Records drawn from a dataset
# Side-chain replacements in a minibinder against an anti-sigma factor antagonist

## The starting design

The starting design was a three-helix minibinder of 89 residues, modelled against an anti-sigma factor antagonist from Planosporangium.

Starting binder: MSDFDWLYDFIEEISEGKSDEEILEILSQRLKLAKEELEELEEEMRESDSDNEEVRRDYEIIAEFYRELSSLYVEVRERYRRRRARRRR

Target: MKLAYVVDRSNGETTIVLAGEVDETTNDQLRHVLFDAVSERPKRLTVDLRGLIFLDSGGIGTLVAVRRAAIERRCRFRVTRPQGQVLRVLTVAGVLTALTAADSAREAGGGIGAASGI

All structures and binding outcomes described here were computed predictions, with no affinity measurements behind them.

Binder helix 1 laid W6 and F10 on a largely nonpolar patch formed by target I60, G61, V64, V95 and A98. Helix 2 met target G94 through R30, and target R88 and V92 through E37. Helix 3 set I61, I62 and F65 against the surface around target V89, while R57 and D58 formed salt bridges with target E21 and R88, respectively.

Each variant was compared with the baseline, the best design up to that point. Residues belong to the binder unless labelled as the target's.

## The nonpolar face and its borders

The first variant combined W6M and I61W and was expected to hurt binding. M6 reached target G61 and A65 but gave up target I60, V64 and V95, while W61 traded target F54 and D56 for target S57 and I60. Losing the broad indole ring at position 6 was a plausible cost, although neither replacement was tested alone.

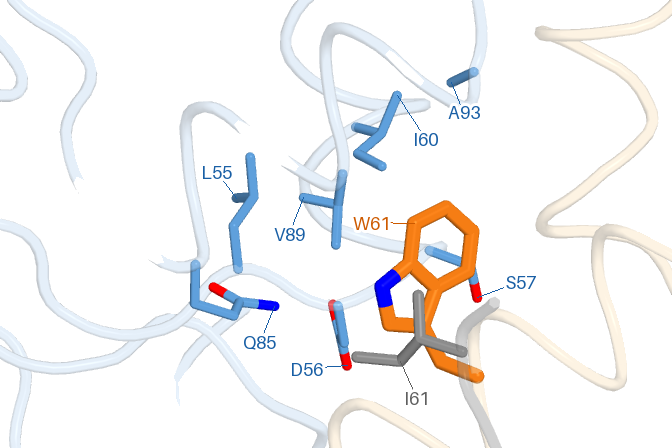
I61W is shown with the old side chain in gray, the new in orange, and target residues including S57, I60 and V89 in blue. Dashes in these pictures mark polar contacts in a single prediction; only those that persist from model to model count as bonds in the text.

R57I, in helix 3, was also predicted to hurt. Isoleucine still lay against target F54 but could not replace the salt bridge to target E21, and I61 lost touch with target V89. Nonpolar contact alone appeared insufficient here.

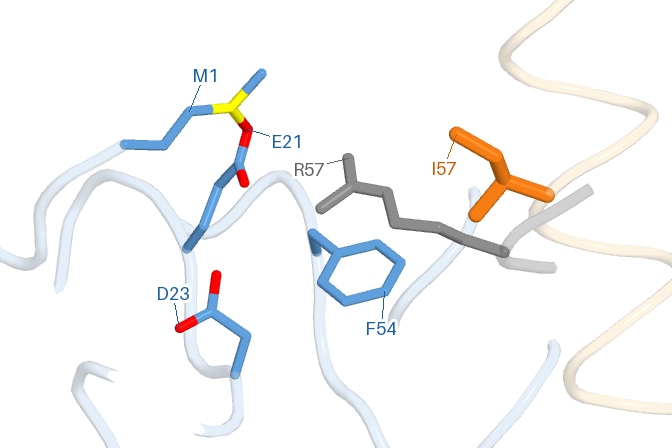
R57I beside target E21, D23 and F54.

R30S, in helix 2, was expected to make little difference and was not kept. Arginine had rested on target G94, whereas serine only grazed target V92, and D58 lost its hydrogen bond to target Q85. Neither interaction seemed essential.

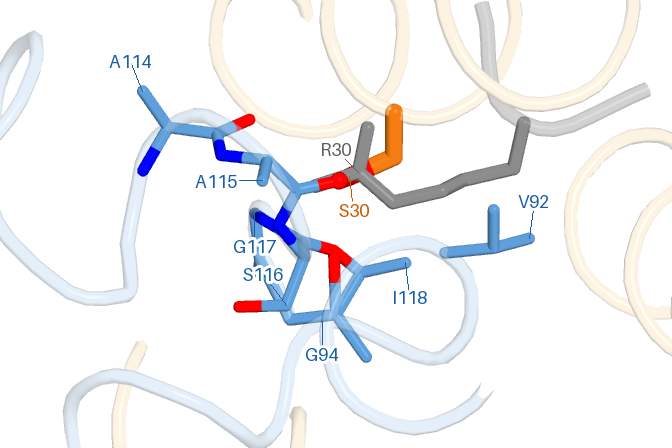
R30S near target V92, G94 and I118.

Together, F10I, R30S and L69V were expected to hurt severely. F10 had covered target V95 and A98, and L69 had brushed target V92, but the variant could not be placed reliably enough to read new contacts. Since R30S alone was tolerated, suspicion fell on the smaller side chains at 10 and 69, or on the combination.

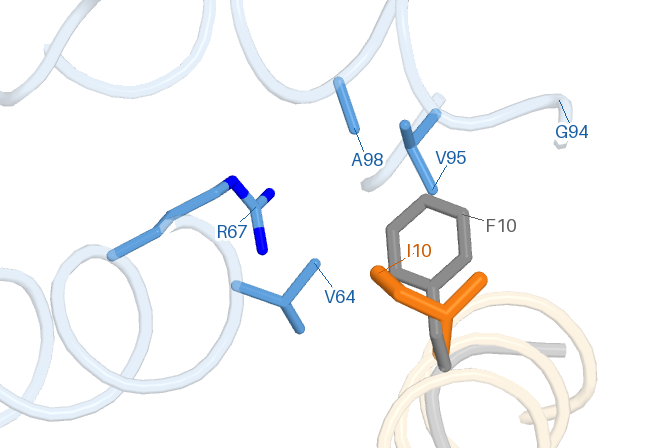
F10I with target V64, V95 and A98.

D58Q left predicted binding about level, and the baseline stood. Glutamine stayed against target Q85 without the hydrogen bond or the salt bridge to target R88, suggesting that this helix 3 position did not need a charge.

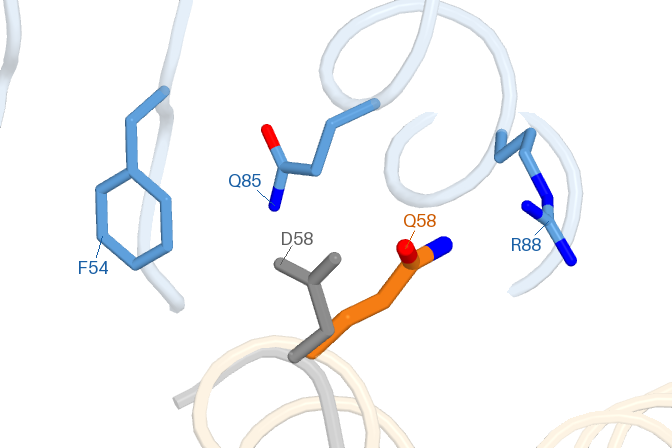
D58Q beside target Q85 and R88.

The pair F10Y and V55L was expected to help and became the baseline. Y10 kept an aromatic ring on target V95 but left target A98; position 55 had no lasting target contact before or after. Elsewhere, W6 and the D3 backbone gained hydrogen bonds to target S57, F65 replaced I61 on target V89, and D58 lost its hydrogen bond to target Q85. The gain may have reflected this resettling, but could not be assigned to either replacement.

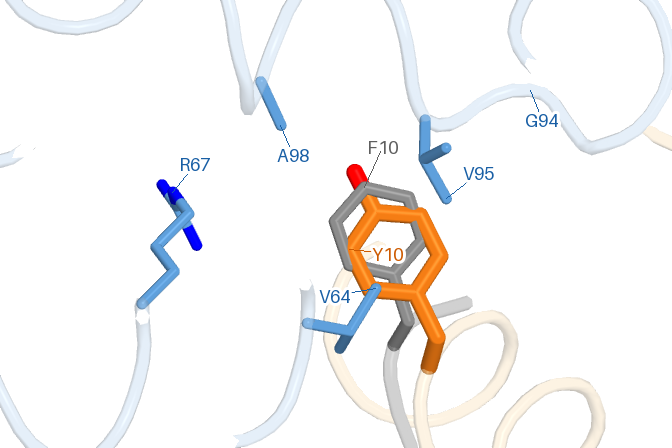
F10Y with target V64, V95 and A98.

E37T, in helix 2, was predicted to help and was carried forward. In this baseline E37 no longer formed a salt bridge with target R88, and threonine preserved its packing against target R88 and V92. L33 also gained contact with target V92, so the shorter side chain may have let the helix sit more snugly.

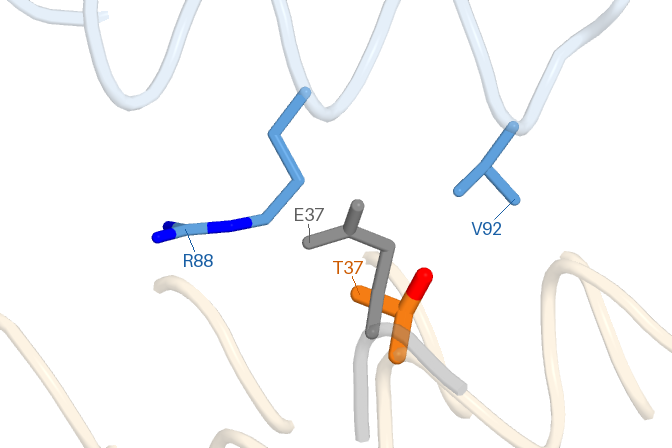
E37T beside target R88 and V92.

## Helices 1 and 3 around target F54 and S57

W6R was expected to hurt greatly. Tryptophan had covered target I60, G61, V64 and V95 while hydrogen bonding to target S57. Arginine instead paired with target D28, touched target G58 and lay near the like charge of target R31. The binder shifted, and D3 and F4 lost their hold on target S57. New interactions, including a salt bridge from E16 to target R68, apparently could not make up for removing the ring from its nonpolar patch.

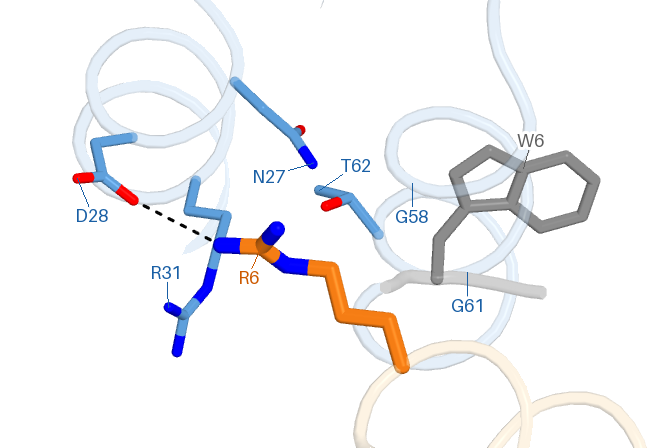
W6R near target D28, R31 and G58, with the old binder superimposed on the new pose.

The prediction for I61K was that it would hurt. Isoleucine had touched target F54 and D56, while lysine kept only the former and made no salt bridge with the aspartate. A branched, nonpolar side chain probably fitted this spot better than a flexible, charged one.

[Task to carry out]: Some lines in the data above hold the string "design". Find and copy each of them.

[Answer section]:
## The starting design
The starting design was a three-helix minibinder of 89 residues, modelled against an anti-sigma factor antagonist from Planosporangium.
Each variant was compared with the baseline, the best design up to that point. Residues belong to the binder unless labelled as the target's.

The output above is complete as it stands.